Multi-millionaire Hollywood A-lister, Presley James, muttered as he watched the limo drive away, leaving him in the dark and deserted lane with his hastily packed suitcase and backpack.
He was over the fake frivolity, tinsel, and eye-watering light shows. Had been for decades. First, there was the year he broke his leg Christmas morning playing on his new BMX. He’d attempted a stunt drop off the wall outside St. Mary’s Church in Totnes, Devon, and had laid there for ten minutes crying until his friend had called his dad to come and get him. They’d both missed Christmas dinner while waiting for an x-ray and had survived on chocolate bars from a vending machine.
Then there was the year his parents had a huge fight that had started with there being no Brussels sprouts in Tesco on Christmas Eve and had ended with his dad leaving his plate of turkey and trimmings to go to his mate’s house on Christmas Day. He’d never come home.
Oh, and there was the Christmas his girlfriend had dumped him on the same day his best friend had gone to Thailand for two weeks, leaving him alone for the holidays with just his mum for company.

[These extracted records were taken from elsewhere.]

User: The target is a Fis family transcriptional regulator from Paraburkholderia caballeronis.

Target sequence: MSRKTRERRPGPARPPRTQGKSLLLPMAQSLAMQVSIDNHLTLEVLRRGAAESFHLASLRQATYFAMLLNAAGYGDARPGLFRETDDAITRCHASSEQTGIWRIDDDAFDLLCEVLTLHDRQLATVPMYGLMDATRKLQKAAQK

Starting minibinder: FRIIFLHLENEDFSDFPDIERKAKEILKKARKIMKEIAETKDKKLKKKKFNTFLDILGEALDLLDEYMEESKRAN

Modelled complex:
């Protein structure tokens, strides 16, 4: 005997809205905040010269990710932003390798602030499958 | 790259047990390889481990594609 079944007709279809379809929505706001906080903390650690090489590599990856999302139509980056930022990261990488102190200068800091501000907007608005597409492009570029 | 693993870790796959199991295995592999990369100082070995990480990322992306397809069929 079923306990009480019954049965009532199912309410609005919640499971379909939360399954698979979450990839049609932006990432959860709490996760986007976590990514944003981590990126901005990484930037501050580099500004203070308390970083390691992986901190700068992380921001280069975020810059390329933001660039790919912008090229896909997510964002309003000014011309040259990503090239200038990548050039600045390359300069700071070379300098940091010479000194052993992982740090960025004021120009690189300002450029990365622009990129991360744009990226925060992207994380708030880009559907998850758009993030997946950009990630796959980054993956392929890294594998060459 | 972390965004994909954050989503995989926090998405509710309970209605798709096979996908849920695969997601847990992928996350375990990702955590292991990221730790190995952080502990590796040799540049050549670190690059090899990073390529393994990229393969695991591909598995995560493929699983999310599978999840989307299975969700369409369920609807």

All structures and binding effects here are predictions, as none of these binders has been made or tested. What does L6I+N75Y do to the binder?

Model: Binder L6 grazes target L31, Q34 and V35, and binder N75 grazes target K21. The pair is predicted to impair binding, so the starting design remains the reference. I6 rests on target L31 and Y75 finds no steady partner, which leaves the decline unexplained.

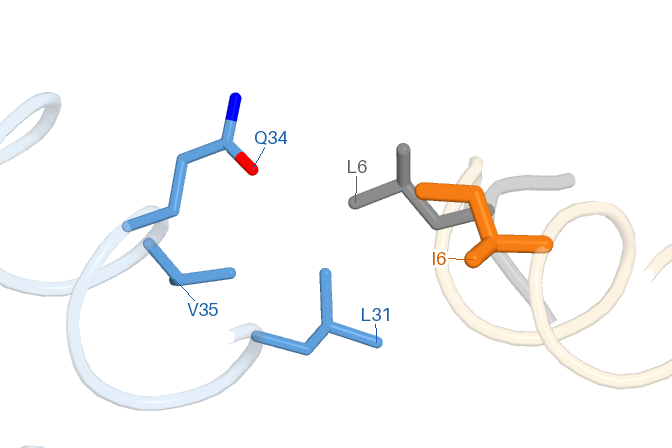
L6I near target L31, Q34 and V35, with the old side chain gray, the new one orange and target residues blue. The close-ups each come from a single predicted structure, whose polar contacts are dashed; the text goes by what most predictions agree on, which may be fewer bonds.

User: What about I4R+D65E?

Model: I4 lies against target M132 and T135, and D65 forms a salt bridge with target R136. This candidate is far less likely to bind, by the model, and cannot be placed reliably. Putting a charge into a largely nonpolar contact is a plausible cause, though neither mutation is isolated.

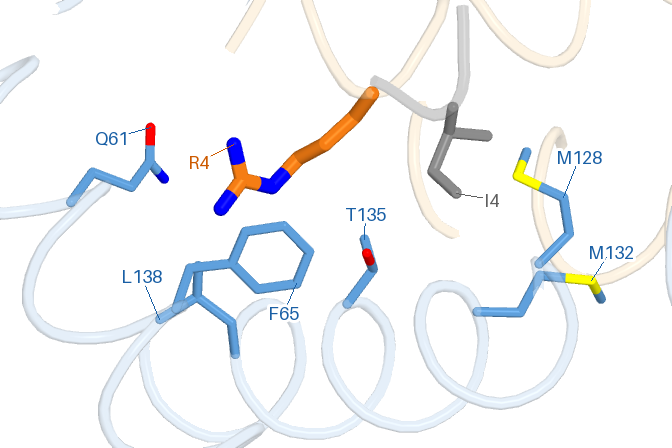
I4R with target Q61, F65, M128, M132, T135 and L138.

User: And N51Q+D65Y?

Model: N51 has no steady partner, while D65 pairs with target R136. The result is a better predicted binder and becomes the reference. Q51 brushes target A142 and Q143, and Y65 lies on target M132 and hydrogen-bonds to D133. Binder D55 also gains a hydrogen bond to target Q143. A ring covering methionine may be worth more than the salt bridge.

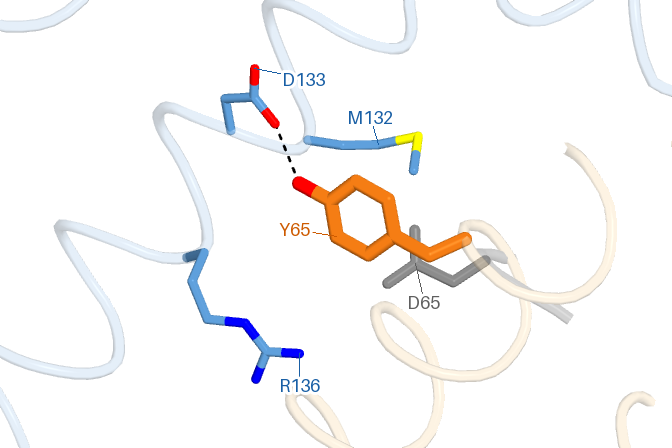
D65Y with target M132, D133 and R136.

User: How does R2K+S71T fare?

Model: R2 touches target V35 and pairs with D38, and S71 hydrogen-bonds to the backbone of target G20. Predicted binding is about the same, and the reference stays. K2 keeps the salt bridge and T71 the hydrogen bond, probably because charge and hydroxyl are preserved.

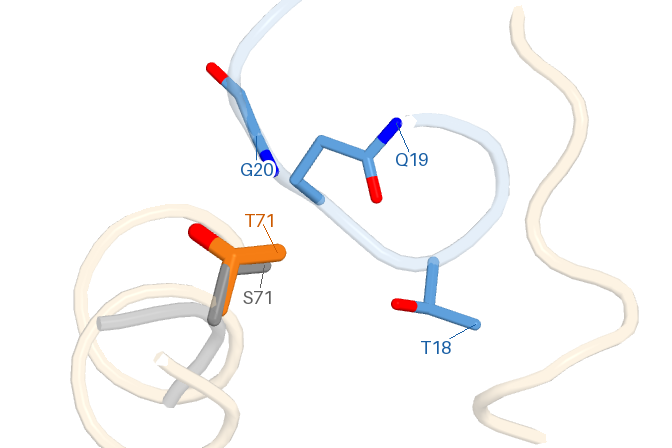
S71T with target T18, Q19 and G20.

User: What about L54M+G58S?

And this Christmas was shaping up to be a doozy. With only three days until the big event, he would certainly still be the star of the news headlines come Christmas morning. The fact the headlines were salacious was the least of his worries. Of all the emotions, embarrassment he could handle. Detonating everything he’d been working towards, however, was devastating.
Yeah. Christmas sucked. He’d asked the driver to turn off the Christmas music piped through the speakers, but the crap songs played on repeat, with puke-fest levels of nostalgia and shit lyrics about a mystic big guy in a red suit.
Frost crunched beneath his feet as he walked down the footpath, and he wished he could see the treacherous ground he was walking on. But beneath a pitch black, new moon sky, the banks of the Llangollen Canal in Wales were invisible.
Presley’s breath emerged in white puffs, and it was cold enough to freeze the balls off a bull, but all he could do was stride on, dragging his extra-large suitcase behind him and tugging his backpack further over his shoulder until he found what he was looking for.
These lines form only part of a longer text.